Jordy was puzzled. “Where are we going?” he asked.
“Will has a Lady he has to get back to, among other things,” Neistah answered inscrutably, darting an amused glance at the tall changeling. “Leane will be disappointed.”
“What about you?” And Leane, Jordy thought. And Valin.
“We have something else to do. You can’t come.” Neistah’s eyes glinted. “Unless you want to swim with us?”
Jordy shook his head. “No,” he murmured. “No.”
“Then go gather the others, Owen and his group included,” Neistah directed him. “Will and his changelings will meet you here in one hour.”
Not waiting for Jordy’s reply, Neistah strode off, towards the water. Jordy and Will both watched him speak briefly with Leane, and then lead the Sprite woman away from the group of boys, who stood as if bewildered, not moving. “You’d better go get them,” Will said quietly, giving Jordy a little nudge. Jordy went.
Will explained to the group that the sprites—and nobody was confused over which sprites he meant—would be traveling separately from now on. He and the newest Sprites, Brom, Jordy, Rolf and Pete, would go back to Earl’s village. Owen and his group would continue their interrupted patrol, until Will relieved Pup, and Pup could join up with them again. Patrick would lead a third group, despite the fact that he was among the newest of Neistah’s Sprites. His sense of smell had proved an invaluable asset in the dense forest.
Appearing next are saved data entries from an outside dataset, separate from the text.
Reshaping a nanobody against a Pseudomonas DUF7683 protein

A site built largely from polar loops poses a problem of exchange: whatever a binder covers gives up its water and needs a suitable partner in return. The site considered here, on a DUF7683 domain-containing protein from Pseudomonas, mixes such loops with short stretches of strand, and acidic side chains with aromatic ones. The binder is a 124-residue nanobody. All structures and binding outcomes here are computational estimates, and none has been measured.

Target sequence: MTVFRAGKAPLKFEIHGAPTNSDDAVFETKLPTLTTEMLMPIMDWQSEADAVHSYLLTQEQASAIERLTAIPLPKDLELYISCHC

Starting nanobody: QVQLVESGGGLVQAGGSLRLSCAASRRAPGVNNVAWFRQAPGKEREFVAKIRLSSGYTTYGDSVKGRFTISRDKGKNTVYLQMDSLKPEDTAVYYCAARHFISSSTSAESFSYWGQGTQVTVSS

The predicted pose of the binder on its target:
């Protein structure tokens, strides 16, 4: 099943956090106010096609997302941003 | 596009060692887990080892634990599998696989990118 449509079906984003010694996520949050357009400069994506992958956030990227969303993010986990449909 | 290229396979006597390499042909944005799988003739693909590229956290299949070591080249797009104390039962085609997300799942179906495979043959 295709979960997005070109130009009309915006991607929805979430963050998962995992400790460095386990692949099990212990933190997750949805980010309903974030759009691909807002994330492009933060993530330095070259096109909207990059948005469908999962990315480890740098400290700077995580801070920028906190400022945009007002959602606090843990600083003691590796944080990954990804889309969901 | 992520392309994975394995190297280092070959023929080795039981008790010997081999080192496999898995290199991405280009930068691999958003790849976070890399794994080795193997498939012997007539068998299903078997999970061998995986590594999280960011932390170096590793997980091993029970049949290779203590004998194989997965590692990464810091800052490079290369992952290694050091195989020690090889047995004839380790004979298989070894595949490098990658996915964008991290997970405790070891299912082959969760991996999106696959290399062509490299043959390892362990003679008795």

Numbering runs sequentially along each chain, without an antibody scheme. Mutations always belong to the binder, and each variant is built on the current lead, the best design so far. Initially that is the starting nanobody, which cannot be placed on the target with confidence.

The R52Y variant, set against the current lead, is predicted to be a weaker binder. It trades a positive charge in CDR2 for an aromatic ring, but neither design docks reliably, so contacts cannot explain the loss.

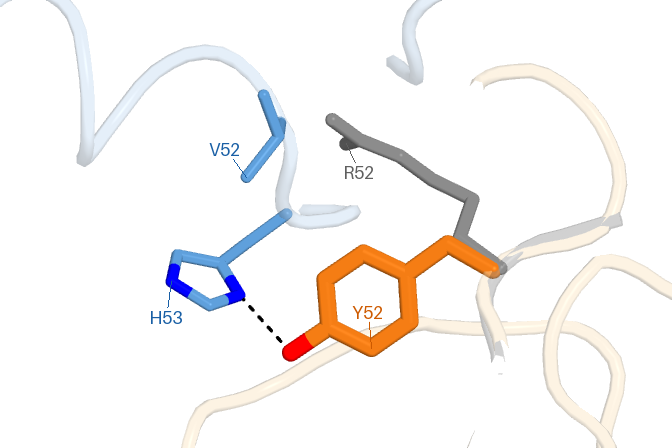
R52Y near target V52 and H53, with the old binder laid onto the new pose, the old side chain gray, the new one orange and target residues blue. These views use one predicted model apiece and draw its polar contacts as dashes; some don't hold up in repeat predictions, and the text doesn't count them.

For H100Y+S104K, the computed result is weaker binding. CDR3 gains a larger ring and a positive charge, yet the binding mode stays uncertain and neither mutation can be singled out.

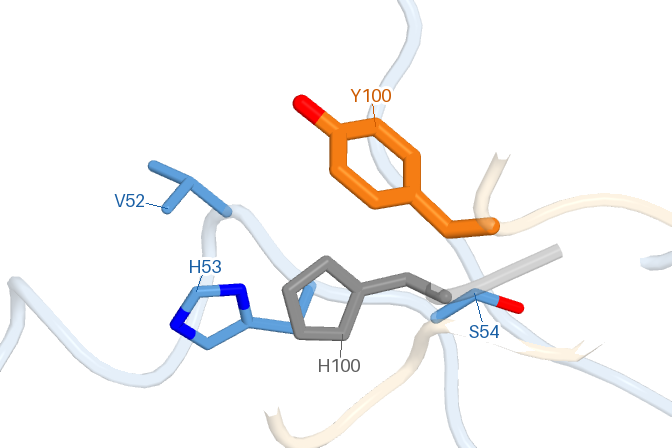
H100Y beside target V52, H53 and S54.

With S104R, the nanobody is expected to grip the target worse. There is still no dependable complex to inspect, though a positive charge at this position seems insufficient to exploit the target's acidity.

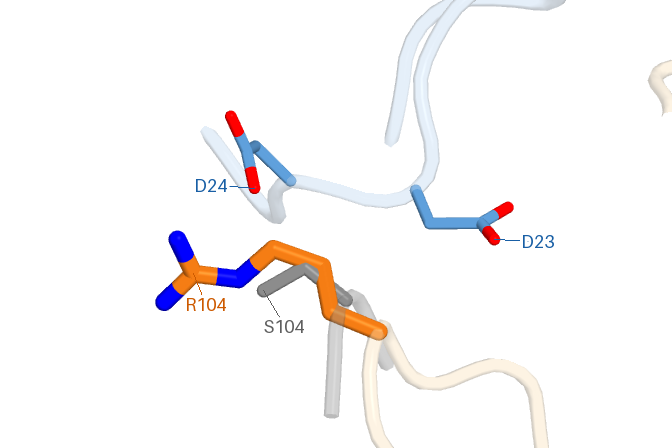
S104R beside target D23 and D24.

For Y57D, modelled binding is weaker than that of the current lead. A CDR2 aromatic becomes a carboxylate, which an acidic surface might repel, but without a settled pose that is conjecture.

They now had a better picture of where the various hunter groups were concentrated, and where to expect the next outbreaks of fire. Although some of the fires were set with pure malice in mind, most of them indicated a larger purpose, a chilling one to mutants who had made the forest and the anonymity it gave them their home.
“I’m staying with Owen,” Brom said stubbornly. Will glared at him, and Brom glared right back.
“Fine,” Will said at last.
Owen’s group left first. Jordy watched them go with wide eyes. He glanced back once at the lake. It was gray and utterly empty.